**DIRECTIONS:** Verbatim, and with nothing else, reproduce the data below from its first line through the line containing "The target is".

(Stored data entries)

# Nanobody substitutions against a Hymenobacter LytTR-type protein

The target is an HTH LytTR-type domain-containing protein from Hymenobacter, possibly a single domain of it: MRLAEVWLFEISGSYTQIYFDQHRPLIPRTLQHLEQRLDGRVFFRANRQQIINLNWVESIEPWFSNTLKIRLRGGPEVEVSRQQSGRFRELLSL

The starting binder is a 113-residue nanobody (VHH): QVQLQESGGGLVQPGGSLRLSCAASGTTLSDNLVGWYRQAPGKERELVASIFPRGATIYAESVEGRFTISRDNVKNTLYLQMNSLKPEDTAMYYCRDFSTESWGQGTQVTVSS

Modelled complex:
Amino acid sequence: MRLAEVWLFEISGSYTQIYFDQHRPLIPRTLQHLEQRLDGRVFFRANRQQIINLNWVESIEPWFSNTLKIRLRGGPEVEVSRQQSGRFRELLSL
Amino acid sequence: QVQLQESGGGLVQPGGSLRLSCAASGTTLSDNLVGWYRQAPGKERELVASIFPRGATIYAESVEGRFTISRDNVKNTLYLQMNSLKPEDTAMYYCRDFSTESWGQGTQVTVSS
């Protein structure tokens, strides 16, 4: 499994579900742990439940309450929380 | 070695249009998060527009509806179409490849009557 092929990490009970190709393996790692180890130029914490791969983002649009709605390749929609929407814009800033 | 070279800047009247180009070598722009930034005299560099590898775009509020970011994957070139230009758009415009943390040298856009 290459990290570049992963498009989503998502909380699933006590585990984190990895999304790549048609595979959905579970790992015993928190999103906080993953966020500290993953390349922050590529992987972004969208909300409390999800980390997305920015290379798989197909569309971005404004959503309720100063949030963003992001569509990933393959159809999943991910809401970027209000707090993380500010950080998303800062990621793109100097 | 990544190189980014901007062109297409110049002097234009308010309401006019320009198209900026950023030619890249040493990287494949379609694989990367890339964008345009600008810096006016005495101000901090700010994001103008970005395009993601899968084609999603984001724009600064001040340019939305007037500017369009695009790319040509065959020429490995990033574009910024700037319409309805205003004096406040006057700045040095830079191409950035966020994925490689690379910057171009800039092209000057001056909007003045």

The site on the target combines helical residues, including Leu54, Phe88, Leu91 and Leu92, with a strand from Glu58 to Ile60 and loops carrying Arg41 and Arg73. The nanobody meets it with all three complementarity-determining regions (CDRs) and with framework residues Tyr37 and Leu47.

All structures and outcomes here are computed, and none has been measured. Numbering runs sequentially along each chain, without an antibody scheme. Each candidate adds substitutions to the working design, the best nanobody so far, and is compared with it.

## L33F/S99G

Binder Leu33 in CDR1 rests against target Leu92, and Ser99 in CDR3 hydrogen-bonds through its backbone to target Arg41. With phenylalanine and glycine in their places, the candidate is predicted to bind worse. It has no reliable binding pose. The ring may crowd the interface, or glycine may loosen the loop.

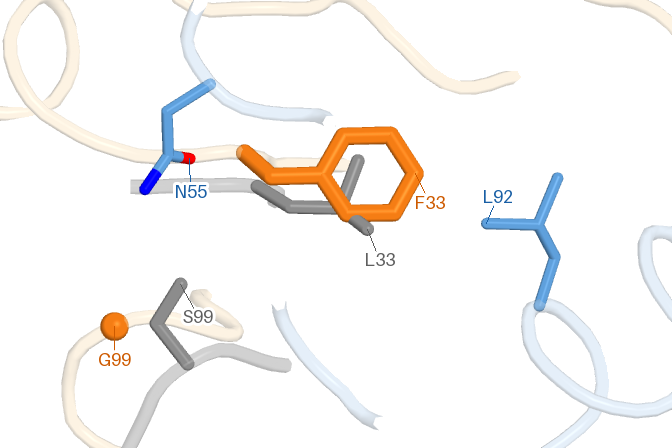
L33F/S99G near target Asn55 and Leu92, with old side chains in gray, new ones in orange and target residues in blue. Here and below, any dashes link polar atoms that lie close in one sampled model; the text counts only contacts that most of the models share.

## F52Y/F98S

**EXERCISE RESPONSE:**
# Nanobody substitutions against a Hymenobacter LytTR-type protein

The target is an HTH LytTR-type domain-containing protein from Hymenobacter, possibly a single domain of it: MRLAEVWLFEISGSYTQIYFDQHRPLIPRTLQHLEQRLDGRVFFRANRQQIINLNWVESIEPWFSNTLKIRLRGGPEVEVSRQQSGRFRELLSL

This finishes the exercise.